とはいえ中高一貫校や公立高校には全国的にも名が轟く名門校が多く、域内の受験市場自体は熱い。さらに教育学分野で名門とされる広島大学がある影響か、全国の塾関係者からは「中国地方の塾は優秀な講師が多い」との声もよく挙がる。
広島の塾の「二強」
まずは同地方の中心地、広島。日本全国、公立の名門高校が頂点に君臨する都道府県が大半である中、広島はやや事情が異なる。広島大附属と広島大附属福山の国立中高一貫校、広島学院と修道の私立中高一貫校が絶対的なブランドを持ち、その下に公立高校が位置するという、国立・私立→公立という序列が存在するのだ。
これらのトップ中学・高校の合格実績において、広島では鷗州塾(AIC鷗州グループ)と田中学習会のツートップを筆頭に、地元の名門塾がしのぎを削る。
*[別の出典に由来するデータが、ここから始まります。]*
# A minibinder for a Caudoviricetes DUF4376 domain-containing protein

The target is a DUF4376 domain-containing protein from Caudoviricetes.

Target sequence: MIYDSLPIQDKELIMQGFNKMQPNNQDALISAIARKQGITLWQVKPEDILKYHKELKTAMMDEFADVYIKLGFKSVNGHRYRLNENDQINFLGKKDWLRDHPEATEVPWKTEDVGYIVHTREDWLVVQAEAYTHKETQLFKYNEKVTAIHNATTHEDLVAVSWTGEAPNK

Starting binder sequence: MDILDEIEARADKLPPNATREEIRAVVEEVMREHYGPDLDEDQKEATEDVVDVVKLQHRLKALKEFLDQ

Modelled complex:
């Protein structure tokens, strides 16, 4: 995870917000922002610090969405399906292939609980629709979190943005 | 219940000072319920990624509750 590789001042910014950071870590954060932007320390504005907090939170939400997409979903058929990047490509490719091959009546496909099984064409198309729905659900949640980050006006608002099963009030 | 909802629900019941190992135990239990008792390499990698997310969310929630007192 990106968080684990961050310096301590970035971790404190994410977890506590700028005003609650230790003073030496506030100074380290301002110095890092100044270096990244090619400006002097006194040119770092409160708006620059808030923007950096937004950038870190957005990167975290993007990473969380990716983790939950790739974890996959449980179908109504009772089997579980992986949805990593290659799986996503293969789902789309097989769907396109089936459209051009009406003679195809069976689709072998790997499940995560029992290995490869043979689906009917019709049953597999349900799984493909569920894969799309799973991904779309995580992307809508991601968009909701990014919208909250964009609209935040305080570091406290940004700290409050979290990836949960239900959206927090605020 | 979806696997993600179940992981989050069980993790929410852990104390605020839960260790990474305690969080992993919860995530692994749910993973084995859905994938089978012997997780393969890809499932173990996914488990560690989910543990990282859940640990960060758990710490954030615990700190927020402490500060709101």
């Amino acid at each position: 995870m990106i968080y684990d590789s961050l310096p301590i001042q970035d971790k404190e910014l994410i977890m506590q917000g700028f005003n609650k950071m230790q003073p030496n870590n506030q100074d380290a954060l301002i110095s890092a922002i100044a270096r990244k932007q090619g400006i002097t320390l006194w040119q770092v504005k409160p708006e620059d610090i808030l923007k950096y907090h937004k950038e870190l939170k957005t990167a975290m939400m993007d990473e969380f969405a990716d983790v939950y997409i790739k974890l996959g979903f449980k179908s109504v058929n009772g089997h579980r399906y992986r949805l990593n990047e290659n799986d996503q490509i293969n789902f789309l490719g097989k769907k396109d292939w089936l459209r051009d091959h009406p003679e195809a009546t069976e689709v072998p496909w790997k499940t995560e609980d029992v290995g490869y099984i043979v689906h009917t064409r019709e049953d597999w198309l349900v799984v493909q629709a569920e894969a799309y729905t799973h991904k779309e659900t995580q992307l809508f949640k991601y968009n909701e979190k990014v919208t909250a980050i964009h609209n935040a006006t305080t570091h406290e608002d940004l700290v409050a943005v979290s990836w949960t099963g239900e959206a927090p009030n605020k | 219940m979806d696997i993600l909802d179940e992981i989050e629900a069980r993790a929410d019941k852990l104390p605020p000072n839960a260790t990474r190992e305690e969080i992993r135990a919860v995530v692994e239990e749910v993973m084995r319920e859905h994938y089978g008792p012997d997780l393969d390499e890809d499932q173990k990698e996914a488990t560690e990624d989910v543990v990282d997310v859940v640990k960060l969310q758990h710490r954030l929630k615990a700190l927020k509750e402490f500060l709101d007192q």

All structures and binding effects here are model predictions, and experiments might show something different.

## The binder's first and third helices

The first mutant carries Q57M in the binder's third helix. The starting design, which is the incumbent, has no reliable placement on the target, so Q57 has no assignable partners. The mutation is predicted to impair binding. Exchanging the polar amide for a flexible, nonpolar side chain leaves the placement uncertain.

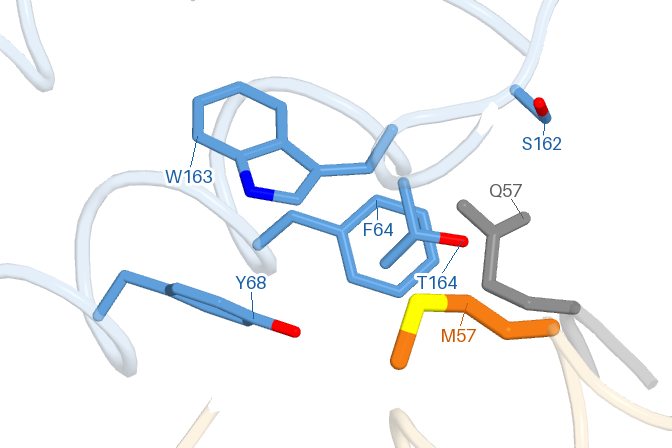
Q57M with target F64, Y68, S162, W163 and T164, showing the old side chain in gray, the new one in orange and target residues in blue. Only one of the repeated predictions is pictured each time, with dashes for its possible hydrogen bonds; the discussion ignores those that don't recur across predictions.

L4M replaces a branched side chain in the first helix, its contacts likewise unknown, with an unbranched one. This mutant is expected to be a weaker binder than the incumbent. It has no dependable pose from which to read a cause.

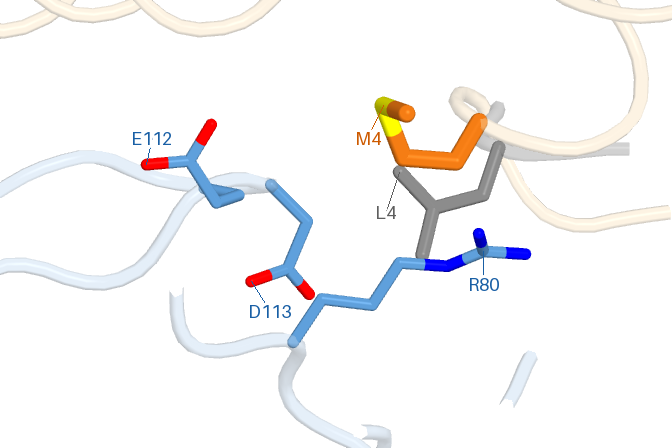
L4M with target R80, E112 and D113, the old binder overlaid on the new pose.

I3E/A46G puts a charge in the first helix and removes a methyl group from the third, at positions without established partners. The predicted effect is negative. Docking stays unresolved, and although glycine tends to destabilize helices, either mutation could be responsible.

頭一つ抜ける鷗州塾は特に国立に強く、広島大附属と広島大附属福山の高校合格者がトップ。さらに小学校受験にも注力しているのが特徴で、広島大附属小、広島大東雲小などの人気小学校でもナンバーワンの合格実績を誇る。この層の多くは広島大学附属、広島学院などの中高一貫校へ進学するため、つまり早期から高学力層を安定的に囲い込んでいるというわけだ。隣接する岡山や山口に多数、さらに大阪、愛知にも校舎を構えるなど、中国地方を代表する塾としての存在感は絶大である。
なお同塾を展開するAIC鷗州グループは私立中高一貫の有力校、AICJ中学・高校も抱えていて、海外大への合格実績の高さなどで、昨今全国的に注目を高めている。
一方田中学習会は、広島を中心に、岡山、香川にも地盤を広げる大手塾だ。広島大附属など国立トップ高校では鷗州塾に次ぐ合格実績を誇る上、基町をはじめとした名門公立高校においては鷗州塾に勝る実績を維持している。小学校受験から大学受験まで一貫した指導を強みとする鷗州塾に対し、地域の学校との距離感が近く、公立高校への進学を強みとするのが田中学習会の特徴といえようか。